> _BRIEF_:
Among the entries that follow, the required portion opens with the line containing "Ala29 to Asn facing" and closes with the line containing "A: Strongly detrimental". Give that portion again exactly, and nothing else.
┌──
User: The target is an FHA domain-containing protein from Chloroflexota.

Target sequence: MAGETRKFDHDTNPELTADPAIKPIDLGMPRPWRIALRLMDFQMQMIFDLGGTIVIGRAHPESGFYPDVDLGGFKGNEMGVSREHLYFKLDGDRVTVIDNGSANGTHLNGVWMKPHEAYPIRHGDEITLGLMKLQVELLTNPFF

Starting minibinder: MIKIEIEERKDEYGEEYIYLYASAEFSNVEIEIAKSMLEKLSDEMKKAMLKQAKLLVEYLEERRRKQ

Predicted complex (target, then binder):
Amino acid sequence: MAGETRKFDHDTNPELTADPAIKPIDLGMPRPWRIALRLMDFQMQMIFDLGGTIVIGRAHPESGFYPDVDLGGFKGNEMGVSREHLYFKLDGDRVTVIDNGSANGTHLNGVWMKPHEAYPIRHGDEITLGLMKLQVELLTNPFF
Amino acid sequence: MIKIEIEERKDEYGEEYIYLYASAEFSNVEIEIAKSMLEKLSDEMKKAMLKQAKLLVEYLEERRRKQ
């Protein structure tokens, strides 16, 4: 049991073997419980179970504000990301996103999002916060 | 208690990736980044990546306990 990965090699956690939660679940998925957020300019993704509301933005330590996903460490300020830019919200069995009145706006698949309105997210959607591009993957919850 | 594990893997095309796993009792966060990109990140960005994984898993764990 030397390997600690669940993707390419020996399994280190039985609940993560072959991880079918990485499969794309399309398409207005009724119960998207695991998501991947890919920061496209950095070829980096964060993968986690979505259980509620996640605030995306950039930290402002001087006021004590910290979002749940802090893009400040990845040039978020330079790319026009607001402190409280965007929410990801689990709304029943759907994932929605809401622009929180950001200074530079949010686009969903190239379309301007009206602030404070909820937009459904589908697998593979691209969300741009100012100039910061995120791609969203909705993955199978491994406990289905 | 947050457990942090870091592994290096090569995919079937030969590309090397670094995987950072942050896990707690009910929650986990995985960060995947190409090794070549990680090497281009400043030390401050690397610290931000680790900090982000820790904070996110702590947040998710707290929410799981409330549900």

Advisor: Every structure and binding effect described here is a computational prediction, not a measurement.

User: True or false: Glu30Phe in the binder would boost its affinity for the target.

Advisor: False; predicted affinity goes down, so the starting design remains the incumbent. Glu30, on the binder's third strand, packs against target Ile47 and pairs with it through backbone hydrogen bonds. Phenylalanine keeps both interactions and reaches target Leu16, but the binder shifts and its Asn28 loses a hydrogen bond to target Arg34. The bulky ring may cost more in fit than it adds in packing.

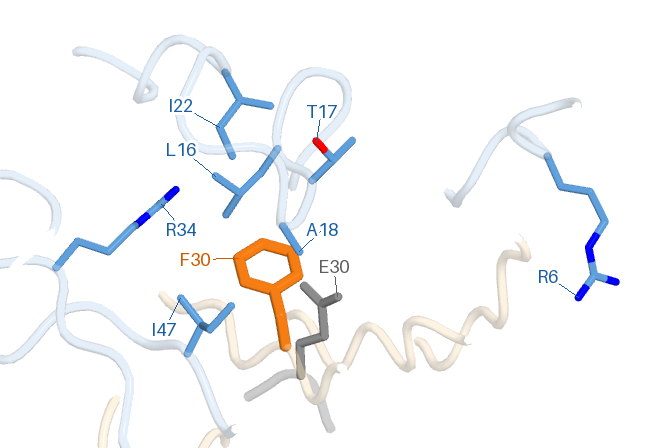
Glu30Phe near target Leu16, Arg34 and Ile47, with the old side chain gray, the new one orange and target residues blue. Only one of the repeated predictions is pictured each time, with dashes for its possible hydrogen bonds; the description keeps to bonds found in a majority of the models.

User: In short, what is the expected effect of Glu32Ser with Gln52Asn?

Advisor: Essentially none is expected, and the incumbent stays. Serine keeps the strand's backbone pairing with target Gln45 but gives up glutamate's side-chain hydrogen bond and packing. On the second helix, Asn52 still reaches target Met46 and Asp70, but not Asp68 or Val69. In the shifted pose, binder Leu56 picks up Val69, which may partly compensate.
└──
┌──
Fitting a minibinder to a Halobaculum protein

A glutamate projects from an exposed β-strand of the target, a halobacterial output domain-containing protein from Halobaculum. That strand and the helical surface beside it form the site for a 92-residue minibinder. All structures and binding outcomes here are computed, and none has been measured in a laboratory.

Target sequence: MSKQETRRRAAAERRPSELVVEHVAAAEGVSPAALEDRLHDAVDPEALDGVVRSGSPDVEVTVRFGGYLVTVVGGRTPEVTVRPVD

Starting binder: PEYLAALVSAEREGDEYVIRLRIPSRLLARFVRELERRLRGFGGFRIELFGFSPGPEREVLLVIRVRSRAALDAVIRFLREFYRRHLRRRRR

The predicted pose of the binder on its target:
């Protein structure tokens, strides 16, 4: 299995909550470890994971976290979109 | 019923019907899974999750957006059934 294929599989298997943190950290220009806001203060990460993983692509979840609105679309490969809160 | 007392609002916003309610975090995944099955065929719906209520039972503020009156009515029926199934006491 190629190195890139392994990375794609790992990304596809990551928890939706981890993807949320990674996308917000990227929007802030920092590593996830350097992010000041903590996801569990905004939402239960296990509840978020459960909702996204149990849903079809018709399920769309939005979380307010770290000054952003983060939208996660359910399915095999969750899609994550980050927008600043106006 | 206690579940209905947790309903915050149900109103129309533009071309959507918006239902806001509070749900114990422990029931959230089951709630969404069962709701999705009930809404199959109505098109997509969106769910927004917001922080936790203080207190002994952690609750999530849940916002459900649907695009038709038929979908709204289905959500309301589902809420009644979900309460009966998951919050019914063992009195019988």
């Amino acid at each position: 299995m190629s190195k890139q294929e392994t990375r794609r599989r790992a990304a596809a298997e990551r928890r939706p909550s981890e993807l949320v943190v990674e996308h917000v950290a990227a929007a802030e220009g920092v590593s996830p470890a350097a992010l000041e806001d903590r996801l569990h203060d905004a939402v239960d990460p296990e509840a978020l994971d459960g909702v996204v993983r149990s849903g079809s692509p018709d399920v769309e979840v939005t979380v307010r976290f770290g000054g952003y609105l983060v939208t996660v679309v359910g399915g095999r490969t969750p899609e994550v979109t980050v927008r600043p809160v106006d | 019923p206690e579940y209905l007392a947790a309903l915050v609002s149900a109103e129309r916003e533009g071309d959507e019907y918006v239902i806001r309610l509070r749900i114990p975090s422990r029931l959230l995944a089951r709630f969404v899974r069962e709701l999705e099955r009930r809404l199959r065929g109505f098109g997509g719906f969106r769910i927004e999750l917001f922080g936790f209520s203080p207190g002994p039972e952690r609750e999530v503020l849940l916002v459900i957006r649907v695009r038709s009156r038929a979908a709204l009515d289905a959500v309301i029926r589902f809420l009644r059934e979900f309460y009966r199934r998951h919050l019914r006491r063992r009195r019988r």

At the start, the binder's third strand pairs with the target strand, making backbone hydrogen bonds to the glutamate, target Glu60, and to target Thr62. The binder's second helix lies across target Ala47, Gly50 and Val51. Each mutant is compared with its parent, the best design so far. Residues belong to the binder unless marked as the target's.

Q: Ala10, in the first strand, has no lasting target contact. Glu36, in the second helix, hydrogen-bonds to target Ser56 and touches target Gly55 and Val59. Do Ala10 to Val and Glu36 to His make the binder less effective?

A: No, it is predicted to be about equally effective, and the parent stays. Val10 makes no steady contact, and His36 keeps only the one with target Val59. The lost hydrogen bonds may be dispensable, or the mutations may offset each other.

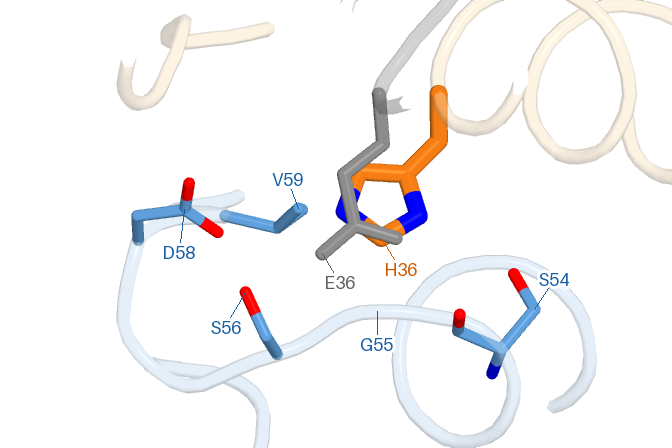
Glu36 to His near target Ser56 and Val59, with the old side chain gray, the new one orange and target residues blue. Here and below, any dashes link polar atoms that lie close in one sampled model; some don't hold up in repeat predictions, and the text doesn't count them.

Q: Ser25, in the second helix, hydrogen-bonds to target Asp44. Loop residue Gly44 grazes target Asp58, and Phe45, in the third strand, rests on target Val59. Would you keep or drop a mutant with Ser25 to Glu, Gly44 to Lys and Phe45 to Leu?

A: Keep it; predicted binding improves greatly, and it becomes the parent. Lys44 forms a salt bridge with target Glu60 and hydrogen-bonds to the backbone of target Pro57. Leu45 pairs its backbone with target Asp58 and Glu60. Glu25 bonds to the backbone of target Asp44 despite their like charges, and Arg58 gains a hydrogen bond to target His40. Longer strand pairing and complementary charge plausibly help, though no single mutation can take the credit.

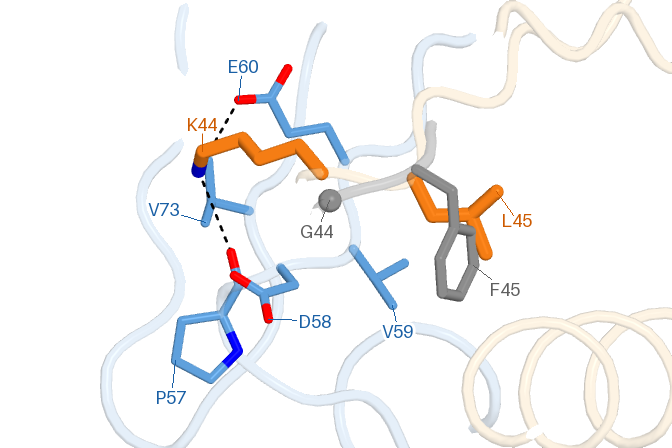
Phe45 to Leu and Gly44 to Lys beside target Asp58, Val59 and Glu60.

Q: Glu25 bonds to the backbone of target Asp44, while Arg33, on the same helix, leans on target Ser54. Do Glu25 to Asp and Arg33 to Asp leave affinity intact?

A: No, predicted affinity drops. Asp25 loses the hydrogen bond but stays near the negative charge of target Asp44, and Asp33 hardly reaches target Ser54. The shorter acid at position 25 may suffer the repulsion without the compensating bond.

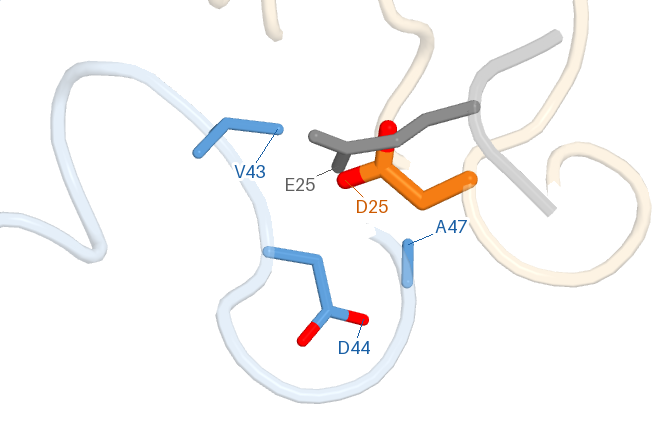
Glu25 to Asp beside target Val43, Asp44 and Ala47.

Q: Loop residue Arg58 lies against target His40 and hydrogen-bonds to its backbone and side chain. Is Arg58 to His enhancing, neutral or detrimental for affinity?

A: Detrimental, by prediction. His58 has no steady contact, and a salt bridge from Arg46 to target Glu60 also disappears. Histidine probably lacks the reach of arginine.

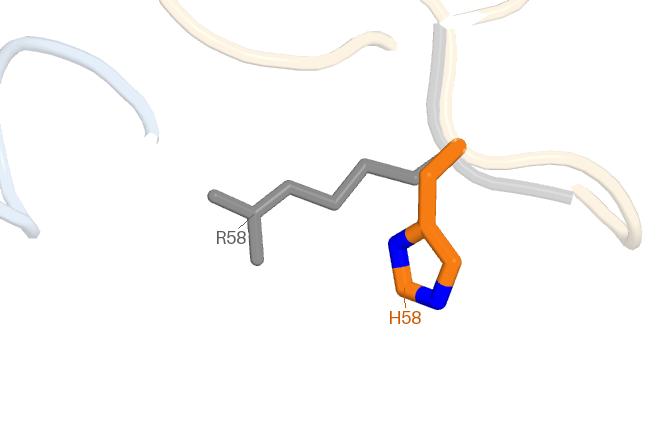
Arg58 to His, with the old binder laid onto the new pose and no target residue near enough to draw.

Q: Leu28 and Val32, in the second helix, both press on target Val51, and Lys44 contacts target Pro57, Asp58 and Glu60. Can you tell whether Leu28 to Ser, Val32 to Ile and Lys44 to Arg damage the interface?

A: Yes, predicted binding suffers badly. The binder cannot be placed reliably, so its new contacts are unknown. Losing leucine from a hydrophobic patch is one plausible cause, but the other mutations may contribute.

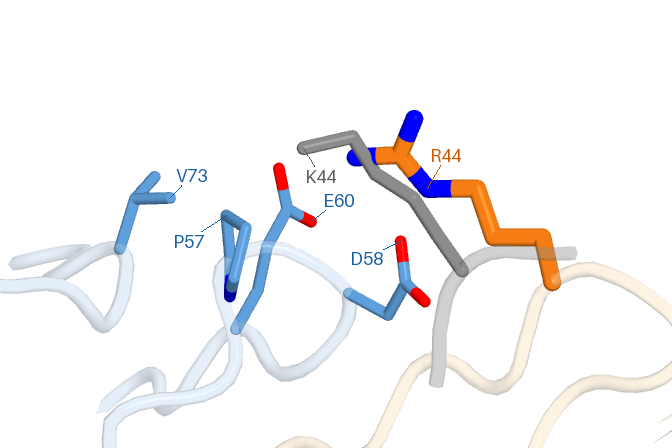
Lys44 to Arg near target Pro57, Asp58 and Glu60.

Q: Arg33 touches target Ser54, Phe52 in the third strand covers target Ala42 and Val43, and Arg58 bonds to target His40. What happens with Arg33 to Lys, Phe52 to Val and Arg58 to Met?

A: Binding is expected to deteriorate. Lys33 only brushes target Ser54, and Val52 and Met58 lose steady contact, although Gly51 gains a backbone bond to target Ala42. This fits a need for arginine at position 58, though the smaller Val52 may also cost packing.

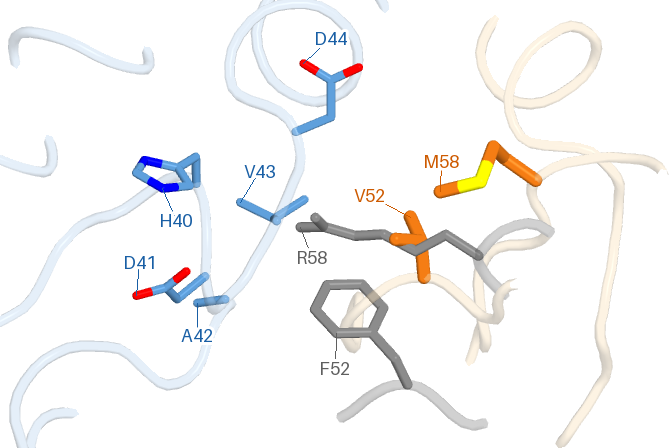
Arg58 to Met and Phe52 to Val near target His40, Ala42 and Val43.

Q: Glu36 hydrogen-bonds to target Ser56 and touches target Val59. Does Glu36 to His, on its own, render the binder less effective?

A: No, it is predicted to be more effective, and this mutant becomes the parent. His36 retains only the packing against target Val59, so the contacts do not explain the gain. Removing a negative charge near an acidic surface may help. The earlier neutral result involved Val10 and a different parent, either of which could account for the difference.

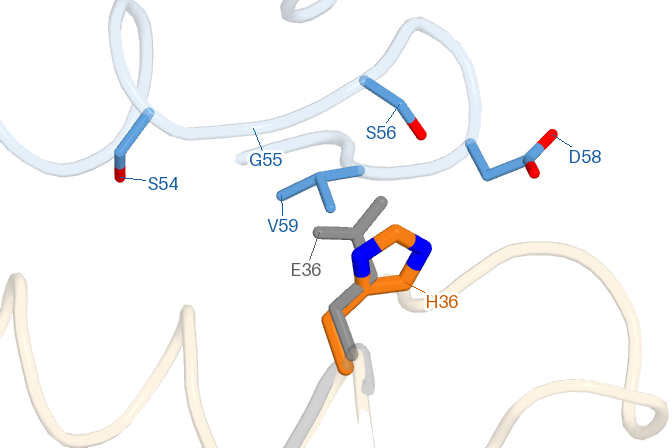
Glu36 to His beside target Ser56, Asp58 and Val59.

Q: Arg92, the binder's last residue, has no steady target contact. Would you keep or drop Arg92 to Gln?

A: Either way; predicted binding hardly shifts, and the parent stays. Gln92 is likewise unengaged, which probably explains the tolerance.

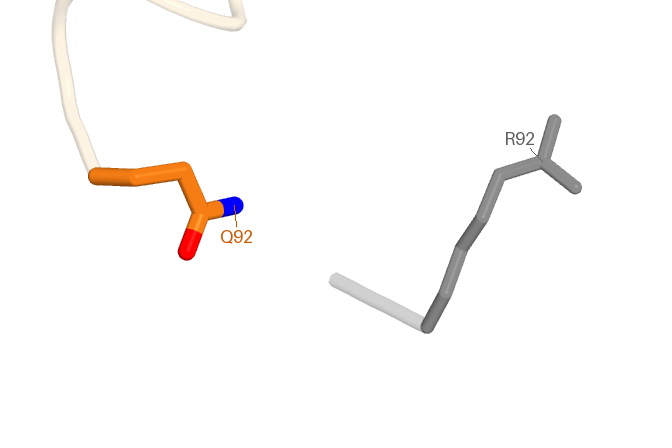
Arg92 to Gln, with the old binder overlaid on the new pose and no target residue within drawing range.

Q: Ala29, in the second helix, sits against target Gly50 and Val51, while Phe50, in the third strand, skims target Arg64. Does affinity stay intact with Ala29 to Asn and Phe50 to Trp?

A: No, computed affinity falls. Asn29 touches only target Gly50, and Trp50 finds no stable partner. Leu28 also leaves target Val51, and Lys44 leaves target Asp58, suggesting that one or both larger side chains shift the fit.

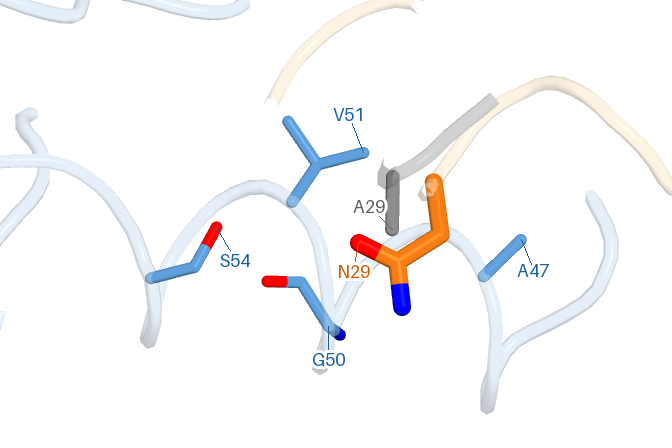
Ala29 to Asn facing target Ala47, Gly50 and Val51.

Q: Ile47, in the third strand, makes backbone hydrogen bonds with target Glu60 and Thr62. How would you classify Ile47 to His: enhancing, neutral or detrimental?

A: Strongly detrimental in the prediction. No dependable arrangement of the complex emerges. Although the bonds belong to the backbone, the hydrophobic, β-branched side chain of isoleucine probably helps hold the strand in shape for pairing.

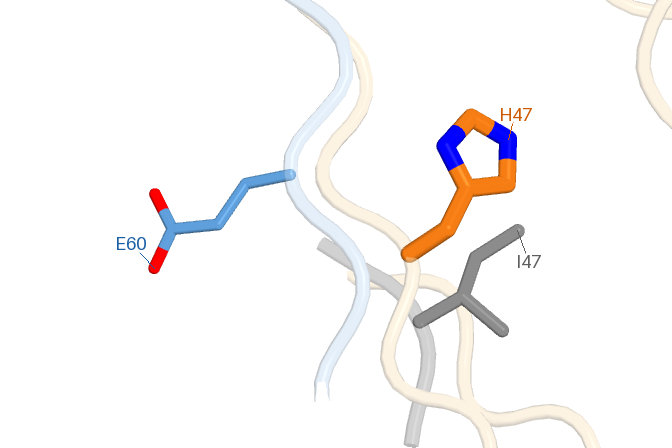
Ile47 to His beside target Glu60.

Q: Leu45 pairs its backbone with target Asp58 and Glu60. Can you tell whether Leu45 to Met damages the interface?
└──
> _YOUR SOLUTION_:
Ala29 to Asn facing target Ala47, Gly50 and Val51.

Q: Ile47, in the third strand, makes backbone hydrogen bonds with target Glu60 and Thr62. How would you classify Ile47 to His: enhancing, neutral or detrimental?

A: Strongly detrimental in the prediction. No dependable arrangement of the complex emerges. Although the bonds belong to the backbone, the hydrophobic, β-branched side chain of isoleucine probably helps hold the strand in shape for pairing.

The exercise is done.